* [Problem description]:
Between the line containing "Leu33 contacts target" and the line containing "## Candidate 3: Val50Leu, Ile98Thr" lies a run of lines; give that run again exactly, with both of those lines, and nothing else from the entries below.

* [Data section]:
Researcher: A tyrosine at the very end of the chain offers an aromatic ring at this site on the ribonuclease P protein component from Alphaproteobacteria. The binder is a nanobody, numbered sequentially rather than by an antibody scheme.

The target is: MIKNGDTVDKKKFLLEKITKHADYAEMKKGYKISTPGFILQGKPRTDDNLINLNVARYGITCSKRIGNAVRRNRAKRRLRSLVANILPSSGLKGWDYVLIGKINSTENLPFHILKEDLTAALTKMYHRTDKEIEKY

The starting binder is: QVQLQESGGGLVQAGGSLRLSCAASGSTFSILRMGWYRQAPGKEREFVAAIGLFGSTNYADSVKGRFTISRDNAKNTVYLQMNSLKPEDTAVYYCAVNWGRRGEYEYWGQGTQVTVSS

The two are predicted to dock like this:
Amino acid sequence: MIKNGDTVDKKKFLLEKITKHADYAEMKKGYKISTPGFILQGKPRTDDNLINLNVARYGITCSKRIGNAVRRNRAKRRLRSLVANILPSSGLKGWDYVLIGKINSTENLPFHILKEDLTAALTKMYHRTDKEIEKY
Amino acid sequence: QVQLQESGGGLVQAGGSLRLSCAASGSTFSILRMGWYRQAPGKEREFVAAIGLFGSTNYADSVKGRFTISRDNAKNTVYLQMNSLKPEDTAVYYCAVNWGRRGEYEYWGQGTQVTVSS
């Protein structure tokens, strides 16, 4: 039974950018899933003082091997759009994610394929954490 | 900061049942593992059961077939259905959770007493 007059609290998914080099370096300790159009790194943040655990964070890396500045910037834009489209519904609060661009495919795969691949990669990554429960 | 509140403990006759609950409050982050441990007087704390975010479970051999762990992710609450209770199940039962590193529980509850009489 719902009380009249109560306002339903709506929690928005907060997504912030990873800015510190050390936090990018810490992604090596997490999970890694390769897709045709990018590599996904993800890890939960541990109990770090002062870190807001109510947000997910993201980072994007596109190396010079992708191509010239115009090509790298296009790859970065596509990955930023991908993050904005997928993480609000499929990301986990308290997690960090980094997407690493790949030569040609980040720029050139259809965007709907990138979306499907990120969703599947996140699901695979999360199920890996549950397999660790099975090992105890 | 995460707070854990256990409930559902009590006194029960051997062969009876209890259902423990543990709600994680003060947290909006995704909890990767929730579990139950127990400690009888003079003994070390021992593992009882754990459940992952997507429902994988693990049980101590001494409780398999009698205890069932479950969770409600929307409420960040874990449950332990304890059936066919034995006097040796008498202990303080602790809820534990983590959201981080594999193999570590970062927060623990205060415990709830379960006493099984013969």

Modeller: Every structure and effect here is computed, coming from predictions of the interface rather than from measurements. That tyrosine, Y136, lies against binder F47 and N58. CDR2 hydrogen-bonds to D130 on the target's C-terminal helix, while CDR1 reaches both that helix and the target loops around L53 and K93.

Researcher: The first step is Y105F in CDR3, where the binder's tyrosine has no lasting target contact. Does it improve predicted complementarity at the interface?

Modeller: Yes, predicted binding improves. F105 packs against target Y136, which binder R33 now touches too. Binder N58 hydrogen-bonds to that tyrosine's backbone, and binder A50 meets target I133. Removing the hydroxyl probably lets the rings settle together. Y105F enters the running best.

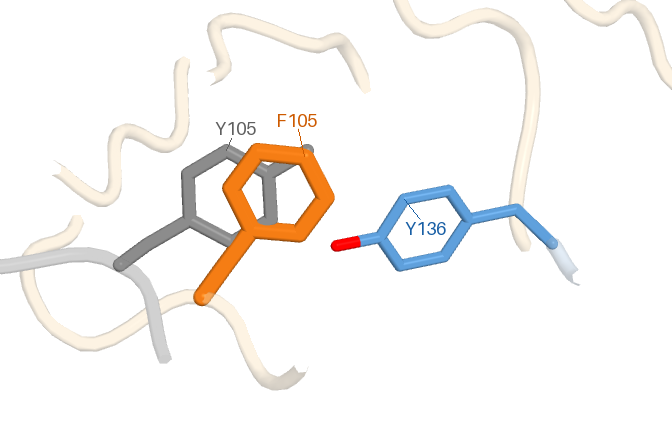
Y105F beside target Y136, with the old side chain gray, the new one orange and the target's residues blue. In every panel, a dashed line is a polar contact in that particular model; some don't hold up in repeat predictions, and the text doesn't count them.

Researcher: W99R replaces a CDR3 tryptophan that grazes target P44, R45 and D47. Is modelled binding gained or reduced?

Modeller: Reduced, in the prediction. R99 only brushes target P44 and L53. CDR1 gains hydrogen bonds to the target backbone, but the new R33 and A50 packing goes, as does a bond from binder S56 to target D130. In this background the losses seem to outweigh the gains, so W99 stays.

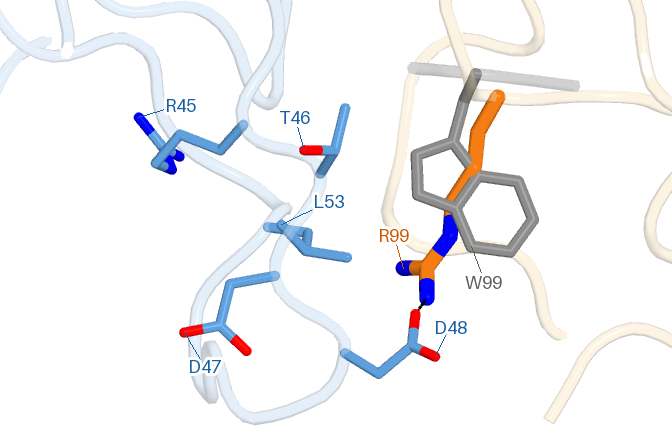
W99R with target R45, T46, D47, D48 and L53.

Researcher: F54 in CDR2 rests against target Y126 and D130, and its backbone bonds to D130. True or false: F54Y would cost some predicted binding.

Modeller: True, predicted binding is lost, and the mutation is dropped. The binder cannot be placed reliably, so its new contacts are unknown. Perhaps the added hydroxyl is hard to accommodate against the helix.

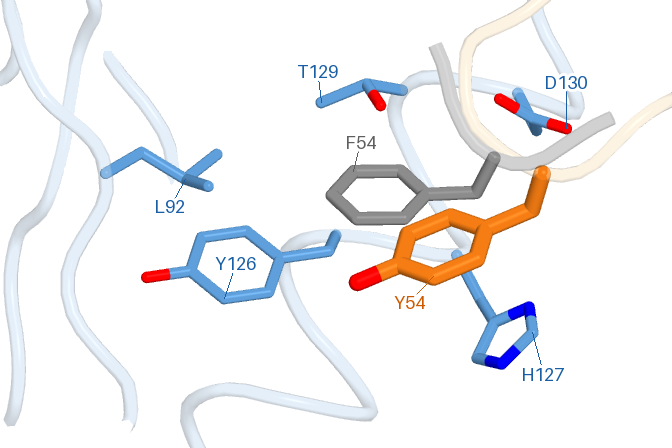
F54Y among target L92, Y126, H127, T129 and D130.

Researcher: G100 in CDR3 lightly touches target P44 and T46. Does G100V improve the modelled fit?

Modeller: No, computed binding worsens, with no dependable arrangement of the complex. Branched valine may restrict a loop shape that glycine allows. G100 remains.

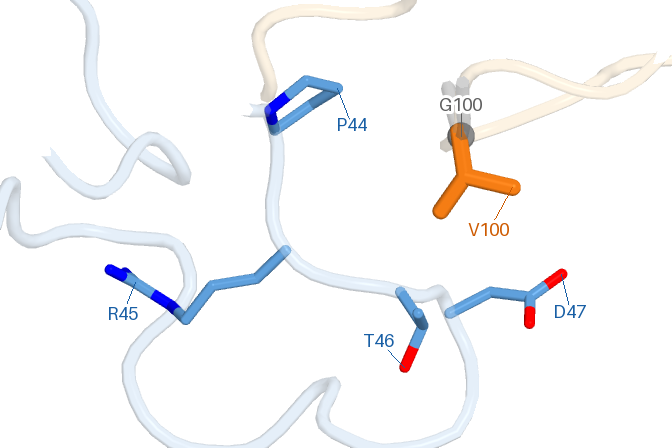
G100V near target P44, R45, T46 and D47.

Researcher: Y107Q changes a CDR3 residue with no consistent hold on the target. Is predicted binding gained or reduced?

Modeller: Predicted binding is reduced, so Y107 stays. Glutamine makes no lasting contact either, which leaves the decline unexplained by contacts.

* * *

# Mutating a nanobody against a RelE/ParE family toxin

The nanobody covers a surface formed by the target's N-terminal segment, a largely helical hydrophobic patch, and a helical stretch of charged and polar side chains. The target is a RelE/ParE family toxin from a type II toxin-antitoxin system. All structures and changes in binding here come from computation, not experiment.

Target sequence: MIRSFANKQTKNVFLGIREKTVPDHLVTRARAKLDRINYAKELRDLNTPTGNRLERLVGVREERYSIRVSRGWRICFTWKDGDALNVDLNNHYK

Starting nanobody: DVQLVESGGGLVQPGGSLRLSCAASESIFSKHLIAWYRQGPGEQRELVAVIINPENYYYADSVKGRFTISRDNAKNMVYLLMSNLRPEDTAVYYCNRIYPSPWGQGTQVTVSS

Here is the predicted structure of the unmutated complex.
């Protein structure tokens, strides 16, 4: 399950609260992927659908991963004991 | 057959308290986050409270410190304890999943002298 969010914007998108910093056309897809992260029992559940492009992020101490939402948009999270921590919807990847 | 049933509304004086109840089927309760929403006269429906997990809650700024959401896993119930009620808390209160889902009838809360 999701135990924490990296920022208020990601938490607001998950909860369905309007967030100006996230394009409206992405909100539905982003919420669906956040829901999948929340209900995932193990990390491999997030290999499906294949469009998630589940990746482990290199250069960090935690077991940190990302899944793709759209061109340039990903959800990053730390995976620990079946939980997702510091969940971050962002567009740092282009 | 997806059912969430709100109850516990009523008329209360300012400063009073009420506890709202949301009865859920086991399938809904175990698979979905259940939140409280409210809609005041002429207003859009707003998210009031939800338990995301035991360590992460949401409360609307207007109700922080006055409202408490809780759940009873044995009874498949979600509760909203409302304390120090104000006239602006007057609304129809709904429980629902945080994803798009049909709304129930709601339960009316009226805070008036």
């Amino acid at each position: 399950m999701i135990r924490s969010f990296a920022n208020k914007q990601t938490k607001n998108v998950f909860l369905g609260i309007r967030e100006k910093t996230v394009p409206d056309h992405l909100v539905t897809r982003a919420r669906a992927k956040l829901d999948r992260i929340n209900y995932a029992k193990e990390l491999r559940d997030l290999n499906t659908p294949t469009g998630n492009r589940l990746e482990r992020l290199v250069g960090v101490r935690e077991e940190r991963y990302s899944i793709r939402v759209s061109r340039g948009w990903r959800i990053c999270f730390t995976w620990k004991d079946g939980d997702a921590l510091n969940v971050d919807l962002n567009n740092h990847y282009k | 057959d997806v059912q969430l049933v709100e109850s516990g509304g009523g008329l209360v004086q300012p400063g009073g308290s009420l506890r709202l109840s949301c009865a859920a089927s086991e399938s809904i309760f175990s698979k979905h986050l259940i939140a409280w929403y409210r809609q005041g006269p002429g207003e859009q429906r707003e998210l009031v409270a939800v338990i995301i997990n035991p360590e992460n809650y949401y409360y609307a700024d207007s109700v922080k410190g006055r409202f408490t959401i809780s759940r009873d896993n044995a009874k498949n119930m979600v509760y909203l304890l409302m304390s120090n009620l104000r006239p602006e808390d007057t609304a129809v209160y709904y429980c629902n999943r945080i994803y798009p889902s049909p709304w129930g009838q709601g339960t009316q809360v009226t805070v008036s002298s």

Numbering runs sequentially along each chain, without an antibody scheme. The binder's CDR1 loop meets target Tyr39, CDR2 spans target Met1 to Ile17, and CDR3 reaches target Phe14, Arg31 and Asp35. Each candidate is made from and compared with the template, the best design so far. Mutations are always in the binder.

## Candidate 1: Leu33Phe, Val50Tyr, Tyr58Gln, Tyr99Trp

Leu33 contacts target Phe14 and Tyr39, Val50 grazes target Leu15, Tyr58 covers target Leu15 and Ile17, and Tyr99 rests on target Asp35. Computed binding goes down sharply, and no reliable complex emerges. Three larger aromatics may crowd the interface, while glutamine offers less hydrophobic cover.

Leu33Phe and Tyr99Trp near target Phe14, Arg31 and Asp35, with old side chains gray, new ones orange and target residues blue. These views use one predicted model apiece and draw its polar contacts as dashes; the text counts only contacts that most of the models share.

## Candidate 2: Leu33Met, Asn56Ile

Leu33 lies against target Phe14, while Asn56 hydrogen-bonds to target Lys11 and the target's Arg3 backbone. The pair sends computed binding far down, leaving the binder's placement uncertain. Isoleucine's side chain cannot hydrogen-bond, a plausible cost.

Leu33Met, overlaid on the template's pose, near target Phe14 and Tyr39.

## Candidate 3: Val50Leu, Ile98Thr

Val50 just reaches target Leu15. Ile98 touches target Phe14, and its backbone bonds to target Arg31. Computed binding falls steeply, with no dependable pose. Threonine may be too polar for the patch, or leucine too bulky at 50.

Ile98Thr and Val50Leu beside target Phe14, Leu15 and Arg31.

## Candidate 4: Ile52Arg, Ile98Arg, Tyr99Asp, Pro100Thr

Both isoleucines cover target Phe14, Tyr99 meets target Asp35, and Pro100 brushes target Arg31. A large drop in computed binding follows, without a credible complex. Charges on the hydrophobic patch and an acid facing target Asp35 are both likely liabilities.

* [Solution for this exercise]:
Leu33 contacts target Phe14 and Tyr39, Val50 grazes target Leu15, Tyr58 covers target Leu15 and Ile17, and Tyr99 rests on target Asp35. Computed binding goes down sharply, and no reliable complex emerges. Three larger aromatics may crowd the interface, while glutamine offers less hydrophobic cover.

Leu33Phe and Tyr99Trp near target Phe14, Arg31 and Asp35, with old side chains gray, new ones orange and target residues blue. These views use one predicted model apiece and draw its polar contacts as dashes; the text counts only contacts that most of the models share.

## Candidate 2: Leu33Met, Asn56Ile

Leu33 lies against target Phe14, while Asn56 hydrogen-bonds to target Lys11 and the target's Arg3 backbone. The pair sends computed binding far down, leaving the binder's placement uncertain. Isoleucine's side chain cannot hydrogen-bond, a plausible cost.

Leu33Met, overlaid on the template's pose, near target Phe14 and Tyr39.

## Candidate 3: Val50Leu, Ile98Thr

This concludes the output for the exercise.